- **Work task**: Where the word "target" occurs in a line of the data, return the whole line.

=== Materials provided ===

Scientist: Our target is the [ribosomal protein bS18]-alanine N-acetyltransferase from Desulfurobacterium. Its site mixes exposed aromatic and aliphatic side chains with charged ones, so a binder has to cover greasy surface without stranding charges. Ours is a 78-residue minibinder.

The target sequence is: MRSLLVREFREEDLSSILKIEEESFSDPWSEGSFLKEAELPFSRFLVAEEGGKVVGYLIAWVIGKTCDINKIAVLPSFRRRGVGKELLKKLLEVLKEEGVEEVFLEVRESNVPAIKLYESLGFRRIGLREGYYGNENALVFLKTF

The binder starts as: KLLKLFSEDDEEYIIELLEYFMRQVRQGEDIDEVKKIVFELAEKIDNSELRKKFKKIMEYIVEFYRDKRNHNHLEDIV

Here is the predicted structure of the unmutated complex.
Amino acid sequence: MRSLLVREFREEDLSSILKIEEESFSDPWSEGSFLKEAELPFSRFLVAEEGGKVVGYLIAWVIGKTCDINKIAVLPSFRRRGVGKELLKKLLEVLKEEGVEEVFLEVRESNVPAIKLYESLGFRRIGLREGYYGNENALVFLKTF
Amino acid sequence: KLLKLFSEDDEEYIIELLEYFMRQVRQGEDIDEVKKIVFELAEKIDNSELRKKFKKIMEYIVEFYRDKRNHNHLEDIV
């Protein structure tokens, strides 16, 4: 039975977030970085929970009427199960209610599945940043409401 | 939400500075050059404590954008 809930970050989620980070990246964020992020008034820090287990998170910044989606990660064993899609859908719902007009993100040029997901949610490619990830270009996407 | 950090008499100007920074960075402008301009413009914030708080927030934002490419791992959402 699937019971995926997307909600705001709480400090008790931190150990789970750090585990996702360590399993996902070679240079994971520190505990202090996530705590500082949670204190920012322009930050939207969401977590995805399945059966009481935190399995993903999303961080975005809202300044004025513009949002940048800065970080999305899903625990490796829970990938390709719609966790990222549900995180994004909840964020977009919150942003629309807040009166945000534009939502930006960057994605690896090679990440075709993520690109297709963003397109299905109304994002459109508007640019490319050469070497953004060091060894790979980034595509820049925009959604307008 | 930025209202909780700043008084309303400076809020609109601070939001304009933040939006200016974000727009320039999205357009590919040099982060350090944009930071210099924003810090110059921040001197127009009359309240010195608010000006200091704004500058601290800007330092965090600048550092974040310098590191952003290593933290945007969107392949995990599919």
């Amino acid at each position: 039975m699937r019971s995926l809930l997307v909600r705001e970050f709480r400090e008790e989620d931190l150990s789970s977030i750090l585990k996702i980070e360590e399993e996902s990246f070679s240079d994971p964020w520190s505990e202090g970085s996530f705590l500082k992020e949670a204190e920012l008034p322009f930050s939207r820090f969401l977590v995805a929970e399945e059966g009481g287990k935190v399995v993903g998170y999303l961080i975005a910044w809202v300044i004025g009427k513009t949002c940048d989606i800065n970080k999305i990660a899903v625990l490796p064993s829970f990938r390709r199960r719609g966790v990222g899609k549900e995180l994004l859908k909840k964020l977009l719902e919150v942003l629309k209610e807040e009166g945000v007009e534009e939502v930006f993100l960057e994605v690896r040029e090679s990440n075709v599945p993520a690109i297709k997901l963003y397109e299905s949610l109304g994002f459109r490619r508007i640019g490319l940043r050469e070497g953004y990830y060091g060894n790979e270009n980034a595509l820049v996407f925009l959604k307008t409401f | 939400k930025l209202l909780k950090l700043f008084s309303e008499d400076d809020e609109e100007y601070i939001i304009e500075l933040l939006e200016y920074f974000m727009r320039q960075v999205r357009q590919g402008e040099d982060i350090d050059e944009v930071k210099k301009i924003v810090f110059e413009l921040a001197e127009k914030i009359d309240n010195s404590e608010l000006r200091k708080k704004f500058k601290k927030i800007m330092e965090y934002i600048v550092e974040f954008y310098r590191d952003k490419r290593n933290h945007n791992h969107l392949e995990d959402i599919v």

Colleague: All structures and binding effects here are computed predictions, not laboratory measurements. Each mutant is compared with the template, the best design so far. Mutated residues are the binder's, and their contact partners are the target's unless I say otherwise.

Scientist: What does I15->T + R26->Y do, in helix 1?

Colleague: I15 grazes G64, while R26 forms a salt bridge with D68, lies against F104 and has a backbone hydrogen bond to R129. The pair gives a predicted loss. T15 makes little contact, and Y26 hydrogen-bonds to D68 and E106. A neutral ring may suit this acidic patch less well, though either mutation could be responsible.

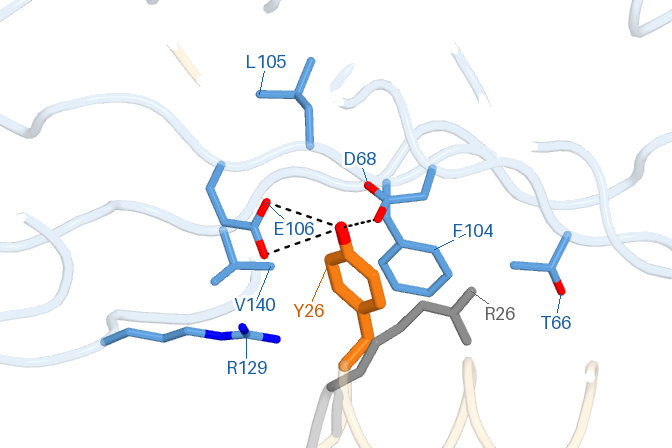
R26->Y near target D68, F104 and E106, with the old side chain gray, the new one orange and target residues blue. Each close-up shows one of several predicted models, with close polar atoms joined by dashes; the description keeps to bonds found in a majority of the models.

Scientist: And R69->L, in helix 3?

===

- **Exercise solution**:
Scientist: Our target is the [ribosomal protein bS18]-alanine N-acetyltransferase from Desulfurobacterium. Its site mixes exposed aromatic and aliphatic side chains with charged ones, so a binder has to cover greasy surface without stranding charges. Ours is a 78-residue minibinder.
The target sequence is: MRSLLVREFREEDLSSILKIEEESFSDPWSEGSFLKEAELPFSRFLVAEEGGKVVGYLIAWVIGKTCDINKIAVLPSFRRRGVGKELLKKLLEVLKEEGVEEVFLEVRESNVPAIKLYESLGFRRIGLREGYYGNENALVFLKTF
Colleague: All structures and binding effects here are computed predictions, not laboratory measurements. Each mutant is compared with the template, the best design so far. Mutated residues are the binder's, and their contact partners are the target's unless I say otherwise.
R26->Y near target D68, F104 and E106, with the old side chain gray, the new one orange and target residues blue. Each close-up shows one of several predicted models, with close polar atoms joined by dashes; the description keeps to bonds found in a majority of the models.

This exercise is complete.